Over the coming days, many American Jewish parents will take their children to synagogue for the only time all year. And the kids will be bored out of their minds.

From a child’s perspective of the High Holidays, Rosh Hashanah offers only one attraction: the blowing of the Shofar. Yom Kippur offers none. Both holidays are somber. They’re not tactile. The services are long. And the prayers are solemn and unfamiliar. I’m not downplaying the importance of the Yamim Noraim. For adults, they can be opportunities to grapple with the course of one’s life. But if parents take their kids to shul on the High Holidays hoping to instill in them a connection to Judaism, they’re likely to fail.

Israelis do it better. In my experience, secular Israeli Jews are less likely than secular American Jews to have spent their youth attending synagogue on Rosh Hashanah and Yom Kippur. But they’re more familiar with Sukkot, Hanukkah and Purim.

They don’t need to go to shul to experience those holidays. They experience them on the street, in school, in society at large. And their experiences are more fun. Sukkahs are one step removed from tree houses. Hanukkah offers donuts, kid gambling and a story you could turn into a Disney movie. Purim is the Jewish Halloween. Yet many American Jewish kids have never eaten in a Sukkah, dressed up for Purim, or imagined themselves as a Maccabee. Even though any of those experiences would be more Judaically compelling than sitting in shul wondering when High Holiday services will end.

In many secular American Jewish families, Judaism evokes obligation, not joy. Chabad understands better. When my daughter went to Chabad preschool, I marveled at the directness of their approach. Only the rabbi handed out the lollipops, and only when the kids kissed the Torah. It wasn’t subtle, but it worked. The Chabadniks understood that with small children, Judaism must begin with fun. From there, understanding and commitment can emerge. But if a child’s earliest memories of Jewish religious practice are of alienation and boredom, that deeper devotion has little chance to grow.

In addition to Sukkot, Purim and Hanukkah, American Jewish parents may find that Shabbat works better for their kids than the Yamim Noraim.

To be sure, attending shul regularly on Friday night or Shabbat morning requires a greater commitment than coming a couple of times a year. But the payoff is greater too. Kids who attend synagogue on Rosh Hashanah and Yom Kippur have little hope of gaining comfort with the Machzor. Much of the liturgy will remain totally obscure.

But on Shabbat, the davening is largely the same, week after week. Bring kids a few times and they gain some familiarity. The tunes start to rattle around in their heads. The Siddur and Chumash become a bit less foreign. Because Shabbat services in most Reform and Conservative synagogues are much less well attended than High Holiday services, they also offer kids more opportunity to participate. They offer a better chance to get to know the rabbi. In many American synagogues, the High Holidays are a grand but distant production.

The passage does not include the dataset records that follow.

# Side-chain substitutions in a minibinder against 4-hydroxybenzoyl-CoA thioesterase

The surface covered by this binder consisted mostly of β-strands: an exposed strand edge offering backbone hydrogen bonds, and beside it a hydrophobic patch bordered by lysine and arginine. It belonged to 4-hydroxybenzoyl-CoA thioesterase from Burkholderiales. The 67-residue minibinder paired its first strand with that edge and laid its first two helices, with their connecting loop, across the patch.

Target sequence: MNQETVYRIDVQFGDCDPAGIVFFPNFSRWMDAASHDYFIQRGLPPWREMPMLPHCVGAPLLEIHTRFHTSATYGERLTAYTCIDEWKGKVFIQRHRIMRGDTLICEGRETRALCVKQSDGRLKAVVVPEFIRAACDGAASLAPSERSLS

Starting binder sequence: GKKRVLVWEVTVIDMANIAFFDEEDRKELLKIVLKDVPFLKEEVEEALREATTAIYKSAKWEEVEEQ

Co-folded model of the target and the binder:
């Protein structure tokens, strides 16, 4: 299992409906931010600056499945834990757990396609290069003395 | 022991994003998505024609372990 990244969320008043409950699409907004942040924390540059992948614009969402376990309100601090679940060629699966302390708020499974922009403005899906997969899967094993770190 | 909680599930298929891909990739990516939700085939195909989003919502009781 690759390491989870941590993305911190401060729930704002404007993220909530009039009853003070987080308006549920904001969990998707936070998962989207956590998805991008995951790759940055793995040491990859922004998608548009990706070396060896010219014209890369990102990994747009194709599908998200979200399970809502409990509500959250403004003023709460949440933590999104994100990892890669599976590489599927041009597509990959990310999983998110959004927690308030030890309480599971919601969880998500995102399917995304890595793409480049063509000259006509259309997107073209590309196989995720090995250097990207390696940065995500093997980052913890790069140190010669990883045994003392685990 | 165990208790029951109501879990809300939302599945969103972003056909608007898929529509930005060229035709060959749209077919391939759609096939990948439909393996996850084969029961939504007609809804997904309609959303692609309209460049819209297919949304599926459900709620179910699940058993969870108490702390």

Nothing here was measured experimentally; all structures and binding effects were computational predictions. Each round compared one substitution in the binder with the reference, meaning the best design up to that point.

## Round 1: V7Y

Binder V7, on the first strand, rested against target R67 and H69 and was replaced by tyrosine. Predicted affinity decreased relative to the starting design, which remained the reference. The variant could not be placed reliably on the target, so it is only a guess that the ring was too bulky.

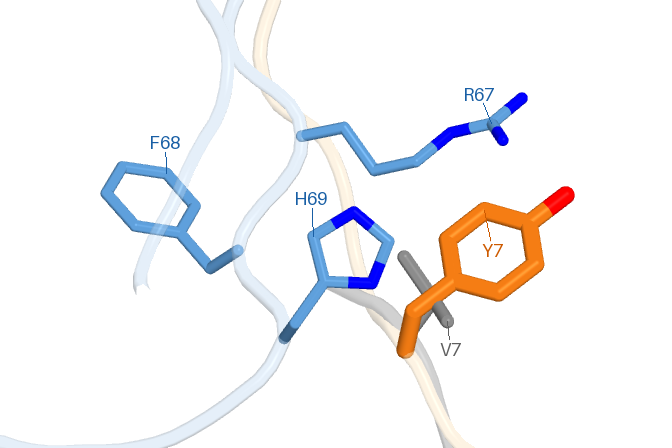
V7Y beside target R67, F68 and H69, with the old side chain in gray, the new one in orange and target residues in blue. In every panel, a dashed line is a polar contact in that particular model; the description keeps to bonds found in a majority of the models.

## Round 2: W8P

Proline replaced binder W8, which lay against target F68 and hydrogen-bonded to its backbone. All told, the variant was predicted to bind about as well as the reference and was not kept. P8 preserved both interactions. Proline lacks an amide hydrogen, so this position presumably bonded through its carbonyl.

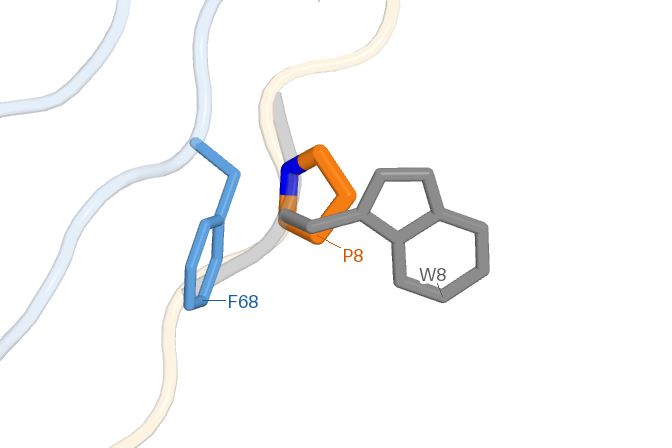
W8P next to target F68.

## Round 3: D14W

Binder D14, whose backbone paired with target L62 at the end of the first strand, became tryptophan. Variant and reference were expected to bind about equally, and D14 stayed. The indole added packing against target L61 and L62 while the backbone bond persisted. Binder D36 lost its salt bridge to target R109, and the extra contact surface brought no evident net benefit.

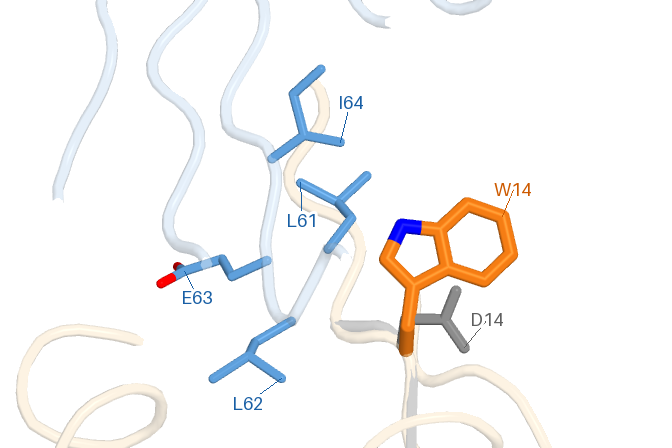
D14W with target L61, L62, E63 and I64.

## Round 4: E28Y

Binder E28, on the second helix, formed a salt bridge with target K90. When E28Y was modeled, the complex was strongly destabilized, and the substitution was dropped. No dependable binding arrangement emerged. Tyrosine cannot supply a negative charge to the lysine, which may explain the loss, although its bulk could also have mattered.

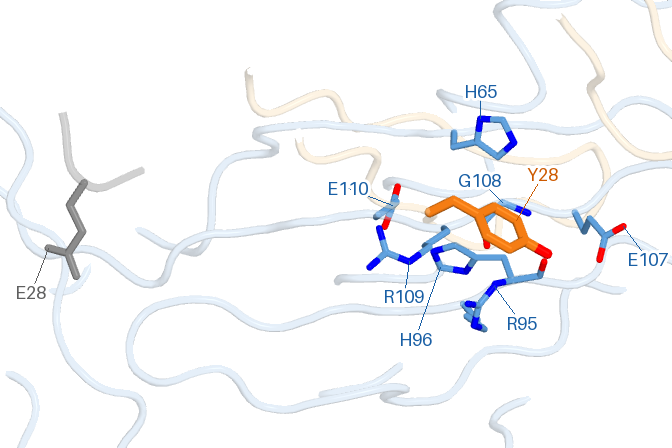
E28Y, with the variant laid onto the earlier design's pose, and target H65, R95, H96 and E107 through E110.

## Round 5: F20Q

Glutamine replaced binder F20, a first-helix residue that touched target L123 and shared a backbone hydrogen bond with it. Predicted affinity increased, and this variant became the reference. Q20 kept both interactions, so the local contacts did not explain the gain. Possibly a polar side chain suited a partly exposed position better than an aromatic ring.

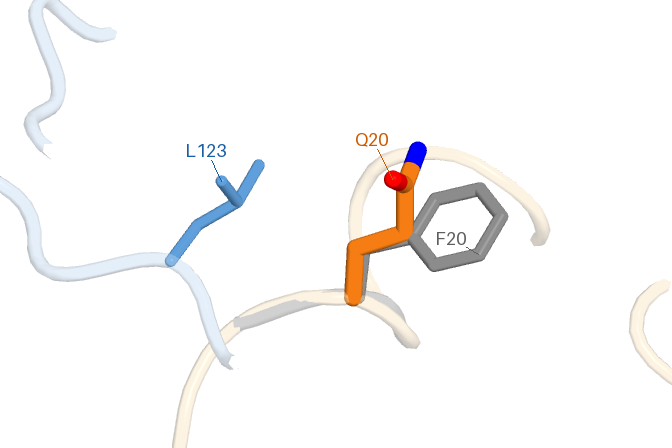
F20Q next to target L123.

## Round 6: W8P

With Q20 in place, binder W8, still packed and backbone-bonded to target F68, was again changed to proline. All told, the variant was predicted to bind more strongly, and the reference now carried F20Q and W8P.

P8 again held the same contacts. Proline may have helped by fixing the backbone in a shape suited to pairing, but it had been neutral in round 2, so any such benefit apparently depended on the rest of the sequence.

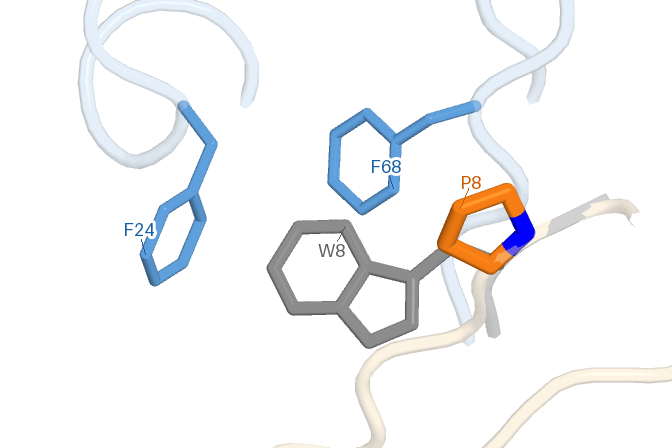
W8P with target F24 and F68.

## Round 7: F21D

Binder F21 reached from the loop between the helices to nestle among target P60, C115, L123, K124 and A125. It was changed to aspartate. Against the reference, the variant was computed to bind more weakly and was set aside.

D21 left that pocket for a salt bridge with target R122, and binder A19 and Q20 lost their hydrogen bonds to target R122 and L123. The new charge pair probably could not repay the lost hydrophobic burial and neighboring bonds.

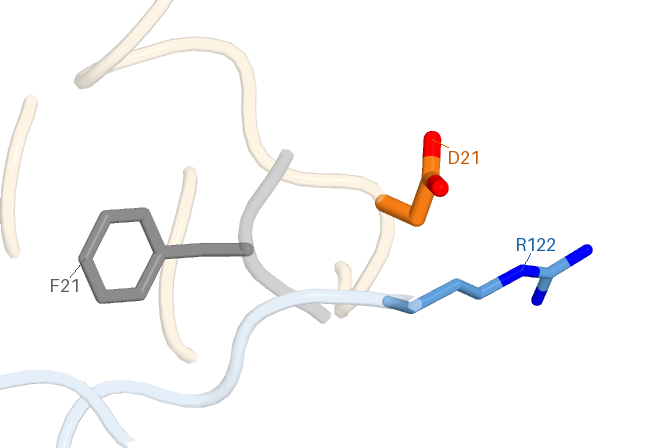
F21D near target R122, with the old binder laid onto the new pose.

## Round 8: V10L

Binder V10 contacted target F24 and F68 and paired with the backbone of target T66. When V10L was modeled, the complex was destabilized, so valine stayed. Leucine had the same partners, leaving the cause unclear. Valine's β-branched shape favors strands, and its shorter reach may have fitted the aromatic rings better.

It’s on Shabbat that kids can make a synagogue their own.

Finally, American Jewish parents may find that while the High Holidays don’t fascinate their kids, Tanakh can. There’s a reason that American Christians — who though more poorly educated than American Jews in general, often know scripture better — find the Bible so compelling. It’s because the Bible is compelling.

The family dramas and divine acts of creation and destruction in Bereishit can capture the imagination of any eight year old. But most American Jews know these stories only vaguely via popular culture. When my own kids were smaller, I went looking for children’s Torah books and found, to my dismay, that there was almost nothing for the non-Haredi market. For most American Jewish kids, a few hours spent learning the stories of our patriarchs and matriarchs, with some intriguing midrash, would be more exciting than sitting in shul on the High Holidays. Yet the former is much more rare.

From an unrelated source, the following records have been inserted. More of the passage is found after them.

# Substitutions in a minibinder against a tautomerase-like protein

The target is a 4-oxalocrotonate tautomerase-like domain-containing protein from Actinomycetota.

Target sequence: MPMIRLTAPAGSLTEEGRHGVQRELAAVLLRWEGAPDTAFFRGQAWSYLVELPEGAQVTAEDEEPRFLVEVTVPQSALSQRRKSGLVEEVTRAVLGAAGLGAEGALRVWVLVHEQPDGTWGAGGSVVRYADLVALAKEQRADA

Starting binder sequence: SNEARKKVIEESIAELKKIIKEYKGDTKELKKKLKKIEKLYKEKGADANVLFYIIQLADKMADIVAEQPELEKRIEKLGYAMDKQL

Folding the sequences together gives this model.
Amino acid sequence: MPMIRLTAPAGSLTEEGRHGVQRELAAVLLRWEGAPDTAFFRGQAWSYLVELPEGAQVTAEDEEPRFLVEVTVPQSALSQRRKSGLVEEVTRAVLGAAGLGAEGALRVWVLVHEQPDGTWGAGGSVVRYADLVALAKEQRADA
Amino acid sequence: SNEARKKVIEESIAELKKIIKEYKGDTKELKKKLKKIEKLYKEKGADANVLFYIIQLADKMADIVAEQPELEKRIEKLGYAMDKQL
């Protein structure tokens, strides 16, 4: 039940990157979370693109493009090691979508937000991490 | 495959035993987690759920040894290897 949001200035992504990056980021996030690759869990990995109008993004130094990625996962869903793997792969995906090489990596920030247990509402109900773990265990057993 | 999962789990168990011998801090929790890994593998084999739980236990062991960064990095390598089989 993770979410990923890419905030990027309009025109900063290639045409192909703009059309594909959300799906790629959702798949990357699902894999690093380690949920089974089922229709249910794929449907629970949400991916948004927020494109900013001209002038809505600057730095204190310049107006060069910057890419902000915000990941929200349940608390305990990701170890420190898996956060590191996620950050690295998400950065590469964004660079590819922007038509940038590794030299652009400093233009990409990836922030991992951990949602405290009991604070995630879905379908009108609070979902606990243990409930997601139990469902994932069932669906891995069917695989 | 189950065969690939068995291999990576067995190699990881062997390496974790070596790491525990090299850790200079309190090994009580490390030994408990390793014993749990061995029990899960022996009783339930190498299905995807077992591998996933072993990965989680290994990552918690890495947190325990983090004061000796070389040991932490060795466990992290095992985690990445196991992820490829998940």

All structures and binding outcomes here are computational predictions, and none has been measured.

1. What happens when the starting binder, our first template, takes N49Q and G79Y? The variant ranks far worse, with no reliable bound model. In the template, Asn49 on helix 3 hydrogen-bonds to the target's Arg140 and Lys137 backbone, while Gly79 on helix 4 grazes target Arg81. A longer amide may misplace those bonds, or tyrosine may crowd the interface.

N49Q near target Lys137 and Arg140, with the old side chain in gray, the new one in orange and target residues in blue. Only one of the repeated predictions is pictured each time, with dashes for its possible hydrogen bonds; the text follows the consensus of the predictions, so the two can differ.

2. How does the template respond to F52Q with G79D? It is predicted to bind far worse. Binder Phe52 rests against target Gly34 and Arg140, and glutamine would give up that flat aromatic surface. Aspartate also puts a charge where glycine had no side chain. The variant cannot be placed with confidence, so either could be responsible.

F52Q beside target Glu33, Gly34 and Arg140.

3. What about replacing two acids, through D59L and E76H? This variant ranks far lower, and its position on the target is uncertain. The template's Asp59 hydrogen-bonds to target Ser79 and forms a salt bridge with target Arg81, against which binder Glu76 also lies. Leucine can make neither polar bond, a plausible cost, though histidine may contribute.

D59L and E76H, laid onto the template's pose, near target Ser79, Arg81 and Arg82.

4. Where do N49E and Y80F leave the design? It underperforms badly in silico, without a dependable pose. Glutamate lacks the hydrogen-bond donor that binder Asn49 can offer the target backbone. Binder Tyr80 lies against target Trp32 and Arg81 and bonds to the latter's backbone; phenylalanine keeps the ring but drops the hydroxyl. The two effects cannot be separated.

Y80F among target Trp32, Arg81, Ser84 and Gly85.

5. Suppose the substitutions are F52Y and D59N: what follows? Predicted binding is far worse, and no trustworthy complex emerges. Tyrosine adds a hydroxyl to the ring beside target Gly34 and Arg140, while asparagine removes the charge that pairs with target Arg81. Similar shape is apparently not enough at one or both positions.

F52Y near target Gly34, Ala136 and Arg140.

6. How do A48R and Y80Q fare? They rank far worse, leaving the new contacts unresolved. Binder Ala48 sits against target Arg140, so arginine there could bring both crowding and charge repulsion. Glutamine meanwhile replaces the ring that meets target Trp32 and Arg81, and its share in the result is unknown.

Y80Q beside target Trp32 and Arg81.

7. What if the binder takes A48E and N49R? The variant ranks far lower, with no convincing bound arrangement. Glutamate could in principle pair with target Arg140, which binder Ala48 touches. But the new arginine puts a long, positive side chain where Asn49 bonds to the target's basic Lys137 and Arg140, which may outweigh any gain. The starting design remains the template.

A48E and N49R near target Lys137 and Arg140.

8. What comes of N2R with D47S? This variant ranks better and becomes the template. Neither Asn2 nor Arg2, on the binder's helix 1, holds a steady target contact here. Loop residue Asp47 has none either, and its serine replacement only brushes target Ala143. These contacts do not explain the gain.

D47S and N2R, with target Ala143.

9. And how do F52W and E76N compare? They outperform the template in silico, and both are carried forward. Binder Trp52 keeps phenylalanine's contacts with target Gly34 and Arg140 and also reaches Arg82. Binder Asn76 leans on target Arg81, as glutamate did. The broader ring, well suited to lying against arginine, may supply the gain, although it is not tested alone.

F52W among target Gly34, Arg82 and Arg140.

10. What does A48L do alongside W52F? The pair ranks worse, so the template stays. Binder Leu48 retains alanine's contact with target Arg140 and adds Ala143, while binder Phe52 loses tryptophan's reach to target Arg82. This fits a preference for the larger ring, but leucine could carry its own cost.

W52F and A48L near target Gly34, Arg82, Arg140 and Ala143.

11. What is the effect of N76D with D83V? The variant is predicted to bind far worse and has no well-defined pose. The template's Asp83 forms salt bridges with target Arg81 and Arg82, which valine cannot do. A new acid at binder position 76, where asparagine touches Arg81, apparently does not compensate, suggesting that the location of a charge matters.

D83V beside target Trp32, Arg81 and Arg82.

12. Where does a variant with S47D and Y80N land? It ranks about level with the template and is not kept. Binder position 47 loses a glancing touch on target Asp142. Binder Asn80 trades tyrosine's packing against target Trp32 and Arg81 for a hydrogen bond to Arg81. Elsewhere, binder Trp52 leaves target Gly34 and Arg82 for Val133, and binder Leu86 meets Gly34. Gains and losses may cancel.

In an ideal world, obviously, none of the above actions would be mutually exclusive. But American Jewish life in 2016 is far from ideal. Outside the Orthodox community, American Jews are conducting a vast experiment in what happens when radical acceptance by a host society meets radical ignorance on the part of its Jewish minority. The result is an intermarriage rate among non-Orthodox Jews of 71 percent.

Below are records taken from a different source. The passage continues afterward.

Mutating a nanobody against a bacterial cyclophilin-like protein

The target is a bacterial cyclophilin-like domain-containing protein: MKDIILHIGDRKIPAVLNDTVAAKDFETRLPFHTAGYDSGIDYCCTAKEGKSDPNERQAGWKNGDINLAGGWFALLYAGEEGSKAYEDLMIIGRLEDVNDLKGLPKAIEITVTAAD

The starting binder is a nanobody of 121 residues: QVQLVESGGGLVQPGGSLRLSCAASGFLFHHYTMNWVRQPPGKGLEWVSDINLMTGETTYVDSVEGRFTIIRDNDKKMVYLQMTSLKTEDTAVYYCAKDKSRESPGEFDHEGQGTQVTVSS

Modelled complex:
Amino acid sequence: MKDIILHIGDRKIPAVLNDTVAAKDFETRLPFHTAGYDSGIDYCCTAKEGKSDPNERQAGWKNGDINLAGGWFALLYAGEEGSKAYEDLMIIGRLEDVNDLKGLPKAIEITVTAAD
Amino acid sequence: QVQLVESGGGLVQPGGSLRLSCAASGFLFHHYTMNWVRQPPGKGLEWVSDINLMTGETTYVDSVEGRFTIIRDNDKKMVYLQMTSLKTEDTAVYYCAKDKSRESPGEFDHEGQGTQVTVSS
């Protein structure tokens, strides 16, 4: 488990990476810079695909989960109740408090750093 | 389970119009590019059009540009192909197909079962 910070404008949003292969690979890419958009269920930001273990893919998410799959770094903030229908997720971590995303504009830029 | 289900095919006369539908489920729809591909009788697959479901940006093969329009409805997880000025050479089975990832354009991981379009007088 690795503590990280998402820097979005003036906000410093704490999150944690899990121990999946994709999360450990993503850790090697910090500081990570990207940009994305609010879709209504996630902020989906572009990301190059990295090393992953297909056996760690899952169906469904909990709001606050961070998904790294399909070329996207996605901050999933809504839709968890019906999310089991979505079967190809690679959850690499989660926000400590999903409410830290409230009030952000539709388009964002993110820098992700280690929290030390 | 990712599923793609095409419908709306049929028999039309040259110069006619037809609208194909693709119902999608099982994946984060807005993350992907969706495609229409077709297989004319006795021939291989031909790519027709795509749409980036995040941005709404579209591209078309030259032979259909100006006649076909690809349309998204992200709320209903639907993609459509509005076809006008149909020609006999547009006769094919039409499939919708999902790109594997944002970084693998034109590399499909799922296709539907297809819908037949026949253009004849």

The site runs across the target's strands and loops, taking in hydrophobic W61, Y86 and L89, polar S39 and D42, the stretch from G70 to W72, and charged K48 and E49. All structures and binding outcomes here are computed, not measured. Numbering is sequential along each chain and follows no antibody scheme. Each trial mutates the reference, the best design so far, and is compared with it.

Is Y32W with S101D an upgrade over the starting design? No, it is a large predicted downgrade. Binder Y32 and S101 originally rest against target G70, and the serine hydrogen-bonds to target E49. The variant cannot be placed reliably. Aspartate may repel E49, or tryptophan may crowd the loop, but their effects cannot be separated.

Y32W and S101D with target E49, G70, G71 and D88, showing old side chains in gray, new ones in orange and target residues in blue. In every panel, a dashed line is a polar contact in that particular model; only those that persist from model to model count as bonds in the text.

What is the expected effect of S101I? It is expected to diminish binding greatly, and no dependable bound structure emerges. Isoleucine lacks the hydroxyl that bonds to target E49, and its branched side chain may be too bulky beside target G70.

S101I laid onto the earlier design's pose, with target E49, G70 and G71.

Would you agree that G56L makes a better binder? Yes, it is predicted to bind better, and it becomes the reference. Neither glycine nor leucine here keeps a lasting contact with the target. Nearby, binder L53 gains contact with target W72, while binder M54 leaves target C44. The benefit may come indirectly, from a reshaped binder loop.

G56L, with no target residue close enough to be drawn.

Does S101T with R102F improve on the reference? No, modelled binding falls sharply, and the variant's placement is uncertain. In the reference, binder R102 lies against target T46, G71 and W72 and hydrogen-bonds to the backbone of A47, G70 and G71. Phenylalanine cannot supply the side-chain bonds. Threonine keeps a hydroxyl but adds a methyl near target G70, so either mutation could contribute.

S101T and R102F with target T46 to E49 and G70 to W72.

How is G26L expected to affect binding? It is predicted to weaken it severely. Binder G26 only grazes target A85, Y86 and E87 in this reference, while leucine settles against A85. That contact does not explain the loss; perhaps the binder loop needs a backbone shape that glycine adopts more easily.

I don’t consider intermarriage a tragedy. Love is a blessing wherever you find it. The tragedy is that so many American Jews can’t even make an informed choice about whether to build a Jewish home because they don’t know what they’re discarding. Our community hasn’t taught them. Aside from Israel, Jewish literacy is the great American Jewish challenge of our time. And it doesn’t start with guilt. It starts with fascination and joy. Sadly, too few American Jewish kids experience that on Rosh Hashanah and Yom Kippur.